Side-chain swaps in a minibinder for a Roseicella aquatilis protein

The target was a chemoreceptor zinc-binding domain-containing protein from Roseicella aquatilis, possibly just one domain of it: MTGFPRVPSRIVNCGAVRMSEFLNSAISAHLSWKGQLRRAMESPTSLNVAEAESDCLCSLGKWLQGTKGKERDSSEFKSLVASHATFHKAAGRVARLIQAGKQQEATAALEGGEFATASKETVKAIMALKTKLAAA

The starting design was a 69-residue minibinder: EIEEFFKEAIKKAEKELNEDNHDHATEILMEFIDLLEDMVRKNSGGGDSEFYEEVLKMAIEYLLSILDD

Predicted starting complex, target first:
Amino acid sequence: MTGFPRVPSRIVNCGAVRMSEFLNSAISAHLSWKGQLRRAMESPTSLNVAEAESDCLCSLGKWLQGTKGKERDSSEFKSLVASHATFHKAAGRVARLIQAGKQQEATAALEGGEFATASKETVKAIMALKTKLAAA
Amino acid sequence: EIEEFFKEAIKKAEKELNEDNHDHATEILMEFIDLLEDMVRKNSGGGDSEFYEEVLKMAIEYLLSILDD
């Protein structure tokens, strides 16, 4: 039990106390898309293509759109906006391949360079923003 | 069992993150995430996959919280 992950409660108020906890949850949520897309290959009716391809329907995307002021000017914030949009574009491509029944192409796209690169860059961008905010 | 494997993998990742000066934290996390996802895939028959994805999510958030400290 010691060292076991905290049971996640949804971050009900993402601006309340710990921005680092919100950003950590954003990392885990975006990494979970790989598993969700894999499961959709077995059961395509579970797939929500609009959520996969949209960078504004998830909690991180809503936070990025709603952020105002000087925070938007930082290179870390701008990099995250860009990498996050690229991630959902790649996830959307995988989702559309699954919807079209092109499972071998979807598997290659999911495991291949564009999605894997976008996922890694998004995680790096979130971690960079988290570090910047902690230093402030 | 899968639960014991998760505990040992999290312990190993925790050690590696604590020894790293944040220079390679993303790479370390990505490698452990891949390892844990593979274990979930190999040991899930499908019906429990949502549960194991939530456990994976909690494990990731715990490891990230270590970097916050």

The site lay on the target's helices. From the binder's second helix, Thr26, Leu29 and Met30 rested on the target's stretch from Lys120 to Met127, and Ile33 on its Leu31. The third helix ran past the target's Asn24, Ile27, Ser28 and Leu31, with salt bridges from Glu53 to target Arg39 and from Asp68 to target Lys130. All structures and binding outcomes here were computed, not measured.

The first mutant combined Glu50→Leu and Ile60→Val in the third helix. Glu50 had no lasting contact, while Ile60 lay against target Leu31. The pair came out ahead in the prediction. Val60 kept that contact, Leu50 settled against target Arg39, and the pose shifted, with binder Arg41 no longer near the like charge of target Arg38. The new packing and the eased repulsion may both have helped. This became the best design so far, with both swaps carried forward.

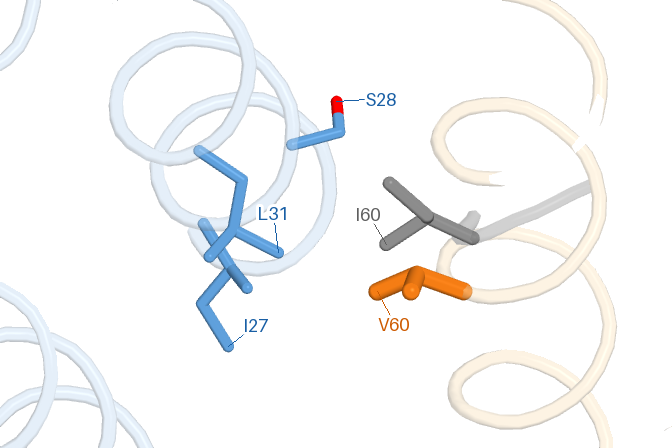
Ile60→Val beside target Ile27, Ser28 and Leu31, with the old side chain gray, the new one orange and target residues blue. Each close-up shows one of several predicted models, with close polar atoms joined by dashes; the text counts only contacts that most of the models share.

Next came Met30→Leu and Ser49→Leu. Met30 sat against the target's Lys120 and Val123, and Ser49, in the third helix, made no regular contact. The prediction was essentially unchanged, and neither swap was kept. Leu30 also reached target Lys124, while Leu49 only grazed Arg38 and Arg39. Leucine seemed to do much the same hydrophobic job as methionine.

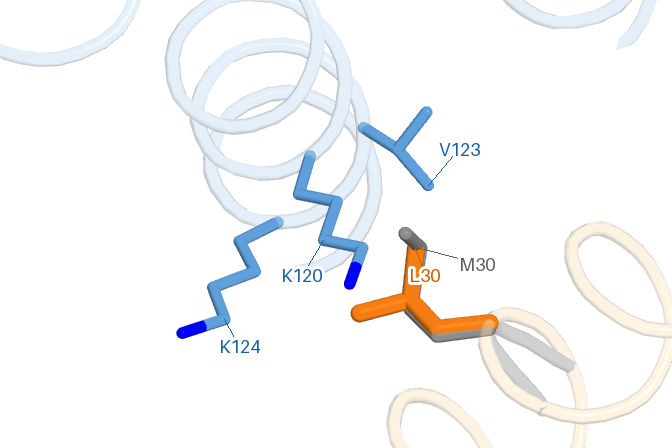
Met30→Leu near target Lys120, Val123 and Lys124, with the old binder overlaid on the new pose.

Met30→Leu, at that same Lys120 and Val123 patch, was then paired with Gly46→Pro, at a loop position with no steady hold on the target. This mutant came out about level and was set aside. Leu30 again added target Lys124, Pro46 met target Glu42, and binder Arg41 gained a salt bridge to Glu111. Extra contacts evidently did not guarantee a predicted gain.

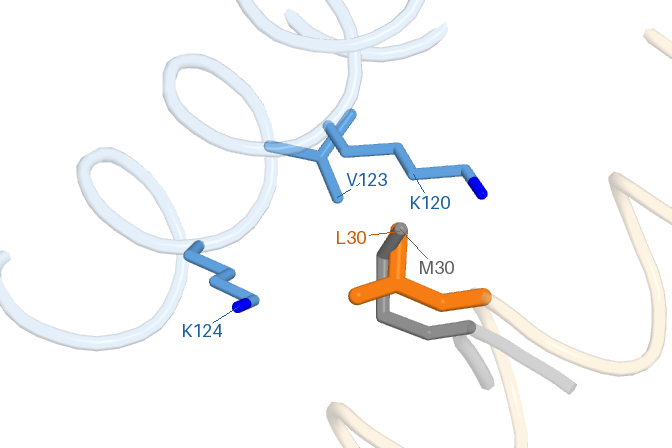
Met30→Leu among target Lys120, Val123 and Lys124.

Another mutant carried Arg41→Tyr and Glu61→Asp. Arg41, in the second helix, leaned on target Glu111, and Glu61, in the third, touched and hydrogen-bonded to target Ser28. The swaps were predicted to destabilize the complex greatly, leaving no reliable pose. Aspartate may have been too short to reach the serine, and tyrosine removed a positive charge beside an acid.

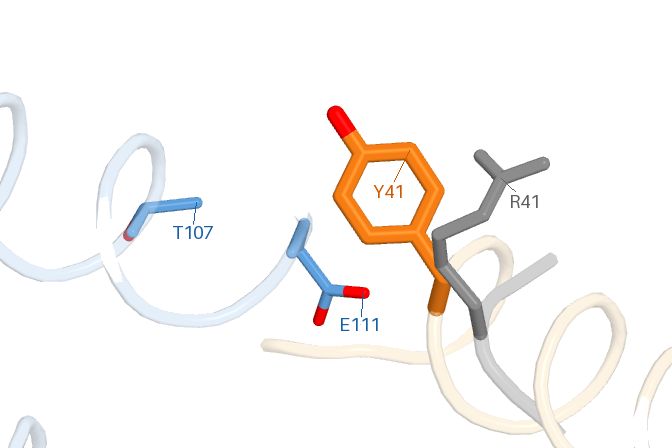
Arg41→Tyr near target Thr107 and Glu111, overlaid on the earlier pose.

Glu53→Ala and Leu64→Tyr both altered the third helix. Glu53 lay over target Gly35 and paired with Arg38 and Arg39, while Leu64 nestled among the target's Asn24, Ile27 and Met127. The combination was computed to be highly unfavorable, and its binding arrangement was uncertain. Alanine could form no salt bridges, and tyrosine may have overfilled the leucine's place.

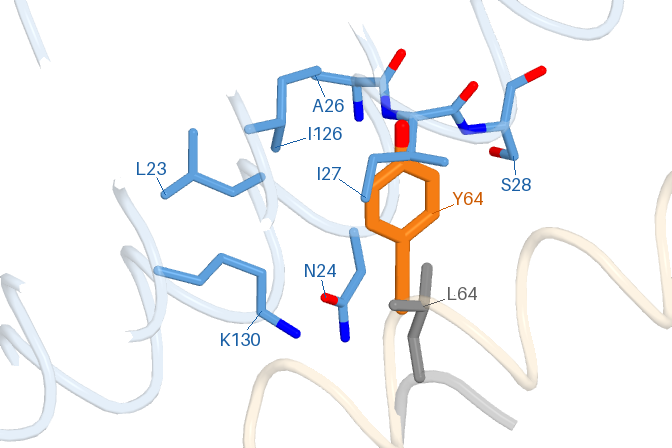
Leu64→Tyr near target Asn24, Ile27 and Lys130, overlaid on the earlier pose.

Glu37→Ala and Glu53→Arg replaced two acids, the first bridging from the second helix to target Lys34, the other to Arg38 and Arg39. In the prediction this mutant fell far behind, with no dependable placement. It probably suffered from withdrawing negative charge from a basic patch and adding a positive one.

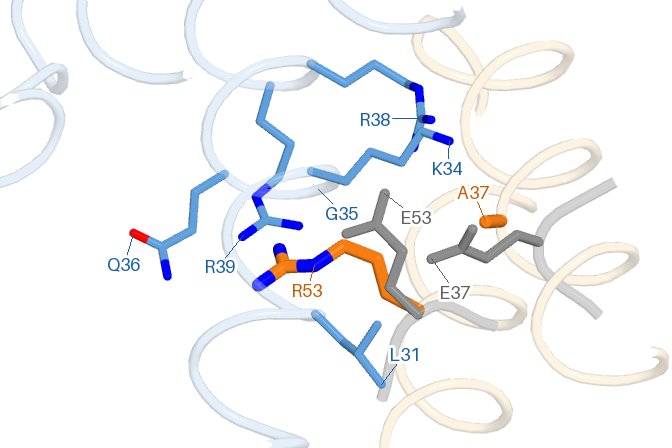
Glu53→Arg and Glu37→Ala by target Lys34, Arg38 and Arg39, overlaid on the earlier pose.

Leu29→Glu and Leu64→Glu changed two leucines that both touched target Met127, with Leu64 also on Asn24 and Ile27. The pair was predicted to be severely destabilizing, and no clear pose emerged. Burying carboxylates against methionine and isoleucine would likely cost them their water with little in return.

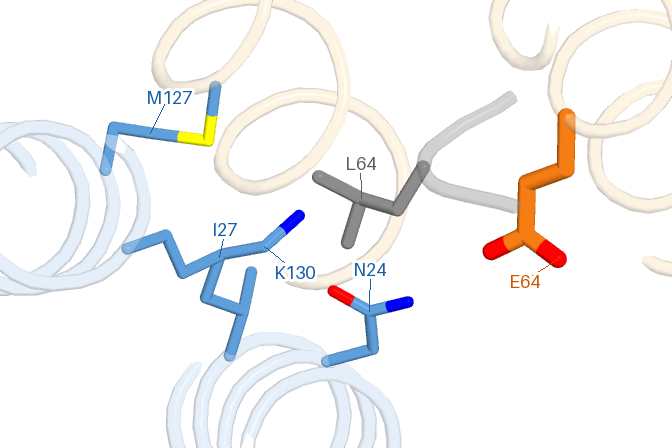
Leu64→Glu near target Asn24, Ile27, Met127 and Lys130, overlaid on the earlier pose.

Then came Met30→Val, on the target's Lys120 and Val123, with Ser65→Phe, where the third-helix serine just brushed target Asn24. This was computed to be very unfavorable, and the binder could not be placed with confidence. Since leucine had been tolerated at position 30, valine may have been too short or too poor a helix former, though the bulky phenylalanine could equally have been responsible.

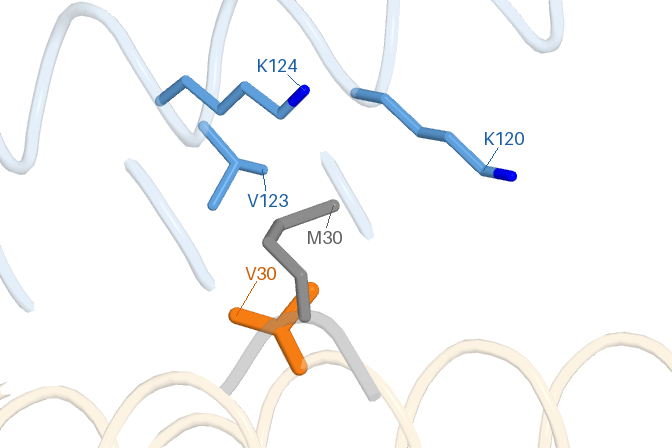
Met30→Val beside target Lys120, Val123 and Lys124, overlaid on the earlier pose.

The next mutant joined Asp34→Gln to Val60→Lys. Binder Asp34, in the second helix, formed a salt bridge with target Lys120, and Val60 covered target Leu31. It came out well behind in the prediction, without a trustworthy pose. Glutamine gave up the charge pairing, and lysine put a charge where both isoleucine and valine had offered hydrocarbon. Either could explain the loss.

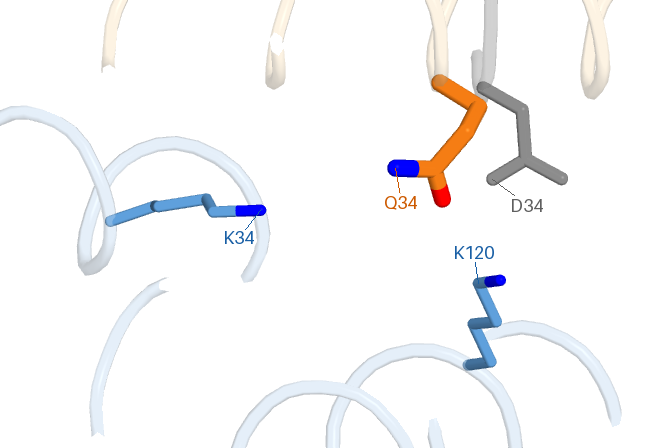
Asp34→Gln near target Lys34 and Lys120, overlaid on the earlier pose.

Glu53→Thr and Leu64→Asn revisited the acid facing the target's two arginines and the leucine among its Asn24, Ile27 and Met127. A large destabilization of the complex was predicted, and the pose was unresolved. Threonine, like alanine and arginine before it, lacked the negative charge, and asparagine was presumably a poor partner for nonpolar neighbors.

- **YOUR ASSIGNMENT**: Show every line of the material that includes the string "methionine".

- **ANSWER FOR THIS EXERCISE**:
Next came Met30→Leu and Ser49→Leu. Met30 sat against the target's Lys120 and Val123, and Ser49, in the third helix, made no regular contact. The prediction was essentially unchanged, and neither swap was kept. Leu30 also reached target Lys124, while Leu49 only grazed Arg38 and Arg39. Leucine seemed to do much the same hydrophobic job as methionine.
Leu29→Glu and Leu64→Glu changed two leucines that both touched target Met127, with Leu64 also on Asn24 and Ile27. The pair was predicted to be severely destabilizing, and no clear pose emerged. Burying carboxylates against methionine and isoleucine would likely cost them their water with little in return.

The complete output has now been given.